• **To do**
Write out, word for word, every line in the data below from the one containing "The starting antibody" to the one containing "Co-folded model of", both of them included.

Top of Entries provided

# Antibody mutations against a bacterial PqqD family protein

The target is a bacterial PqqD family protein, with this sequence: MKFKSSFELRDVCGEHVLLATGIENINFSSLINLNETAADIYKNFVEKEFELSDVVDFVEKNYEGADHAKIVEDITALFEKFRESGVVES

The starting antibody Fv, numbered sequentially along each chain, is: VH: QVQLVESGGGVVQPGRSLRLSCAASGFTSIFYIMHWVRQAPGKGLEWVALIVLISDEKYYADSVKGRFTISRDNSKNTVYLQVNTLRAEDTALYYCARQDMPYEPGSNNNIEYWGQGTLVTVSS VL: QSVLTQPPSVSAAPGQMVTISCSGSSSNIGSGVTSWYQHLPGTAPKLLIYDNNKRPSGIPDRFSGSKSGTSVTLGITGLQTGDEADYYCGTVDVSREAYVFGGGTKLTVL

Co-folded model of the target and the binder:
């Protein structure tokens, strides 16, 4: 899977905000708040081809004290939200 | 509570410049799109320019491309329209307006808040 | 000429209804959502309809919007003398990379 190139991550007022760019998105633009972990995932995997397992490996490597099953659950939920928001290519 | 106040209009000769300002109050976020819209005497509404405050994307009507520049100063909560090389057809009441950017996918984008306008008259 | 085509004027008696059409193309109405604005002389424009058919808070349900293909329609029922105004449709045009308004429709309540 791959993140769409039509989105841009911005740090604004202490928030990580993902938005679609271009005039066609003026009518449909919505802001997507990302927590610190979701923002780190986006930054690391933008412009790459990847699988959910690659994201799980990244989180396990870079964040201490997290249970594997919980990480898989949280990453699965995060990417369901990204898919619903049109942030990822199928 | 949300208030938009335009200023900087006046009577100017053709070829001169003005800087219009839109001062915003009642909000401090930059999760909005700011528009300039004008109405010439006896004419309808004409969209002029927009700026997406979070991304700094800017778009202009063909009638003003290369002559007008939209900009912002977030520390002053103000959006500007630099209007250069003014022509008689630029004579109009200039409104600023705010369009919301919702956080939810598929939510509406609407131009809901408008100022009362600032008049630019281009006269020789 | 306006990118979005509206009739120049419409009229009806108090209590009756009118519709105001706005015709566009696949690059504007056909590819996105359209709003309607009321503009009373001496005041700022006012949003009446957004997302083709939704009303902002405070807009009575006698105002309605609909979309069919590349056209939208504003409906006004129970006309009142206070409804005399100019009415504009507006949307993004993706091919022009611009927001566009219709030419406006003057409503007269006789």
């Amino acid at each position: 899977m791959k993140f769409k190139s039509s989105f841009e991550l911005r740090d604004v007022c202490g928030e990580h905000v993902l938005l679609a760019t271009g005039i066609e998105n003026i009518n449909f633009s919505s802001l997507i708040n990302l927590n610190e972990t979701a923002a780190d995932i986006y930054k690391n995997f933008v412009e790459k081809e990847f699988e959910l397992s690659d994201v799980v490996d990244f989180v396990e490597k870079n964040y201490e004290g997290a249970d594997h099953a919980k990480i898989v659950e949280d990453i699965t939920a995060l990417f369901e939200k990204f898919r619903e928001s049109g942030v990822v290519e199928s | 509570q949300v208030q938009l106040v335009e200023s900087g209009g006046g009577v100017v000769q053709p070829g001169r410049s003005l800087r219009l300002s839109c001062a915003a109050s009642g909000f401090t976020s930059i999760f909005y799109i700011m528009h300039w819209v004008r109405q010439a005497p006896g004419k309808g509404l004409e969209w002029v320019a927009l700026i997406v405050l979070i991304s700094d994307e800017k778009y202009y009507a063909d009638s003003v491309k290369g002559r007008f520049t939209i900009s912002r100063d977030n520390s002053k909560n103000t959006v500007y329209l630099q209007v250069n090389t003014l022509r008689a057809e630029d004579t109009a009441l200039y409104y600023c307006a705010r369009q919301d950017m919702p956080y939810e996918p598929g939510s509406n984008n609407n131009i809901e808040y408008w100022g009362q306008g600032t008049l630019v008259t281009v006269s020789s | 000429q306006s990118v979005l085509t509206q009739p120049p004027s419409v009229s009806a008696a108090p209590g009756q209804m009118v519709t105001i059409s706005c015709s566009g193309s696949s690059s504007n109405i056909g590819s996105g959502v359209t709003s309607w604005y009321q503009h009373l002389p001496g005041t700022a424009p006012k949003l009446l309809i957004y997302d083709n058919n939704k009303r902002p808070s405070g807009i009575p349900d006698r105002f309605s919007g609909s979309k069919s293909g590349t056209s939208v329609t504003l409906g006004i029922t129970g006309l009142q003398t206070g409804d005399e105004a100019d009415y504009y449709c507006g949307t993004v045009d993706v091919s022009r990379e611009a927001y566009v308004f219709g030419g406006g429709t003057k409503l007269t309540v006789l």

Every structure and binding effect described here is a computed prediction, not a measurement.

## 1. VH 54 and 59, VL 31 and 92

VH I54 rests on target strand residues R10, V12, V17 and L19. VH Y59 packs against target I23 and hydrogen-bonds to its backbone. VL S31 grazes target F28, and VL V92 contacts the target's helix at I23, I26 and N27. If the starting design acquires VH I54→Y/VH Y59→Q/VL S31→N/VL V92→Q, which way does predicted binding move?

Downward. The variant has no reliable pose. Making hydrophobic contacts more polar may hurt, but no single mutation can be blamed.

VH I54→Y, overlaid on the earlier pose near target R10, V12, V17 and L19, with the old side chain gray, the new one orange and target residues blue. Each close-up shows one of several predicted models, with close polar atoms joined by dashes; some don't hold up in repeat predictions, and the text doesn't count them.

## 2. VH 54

Bottom of Entries provided

• **Exercise result**
The starting antibody Fv, numbered sequentially along each chain, is: VH: QVQLVESGGGVVQPGRSLRLSCAASGFTSIFYIMHWVRQAPGKGLEWVALIVLISDEKYYADSVKGRFTISRDNSKNTVYLQVNTLRAEDTALYYCARQDMPYEPGSNNNIEYWGQGTLVTVSS VL: QSVLTQPPSVSAAPGQMVTISCSGSSSNIGSGVTSWYQHLPGTAPKLLIYDNNKRPSGIPDRFSGSKSGTSVTLGITGLQTGDEADYYCGTVDVSREAYVFGGGTKLTVL

Co-folded model of the target and the binder:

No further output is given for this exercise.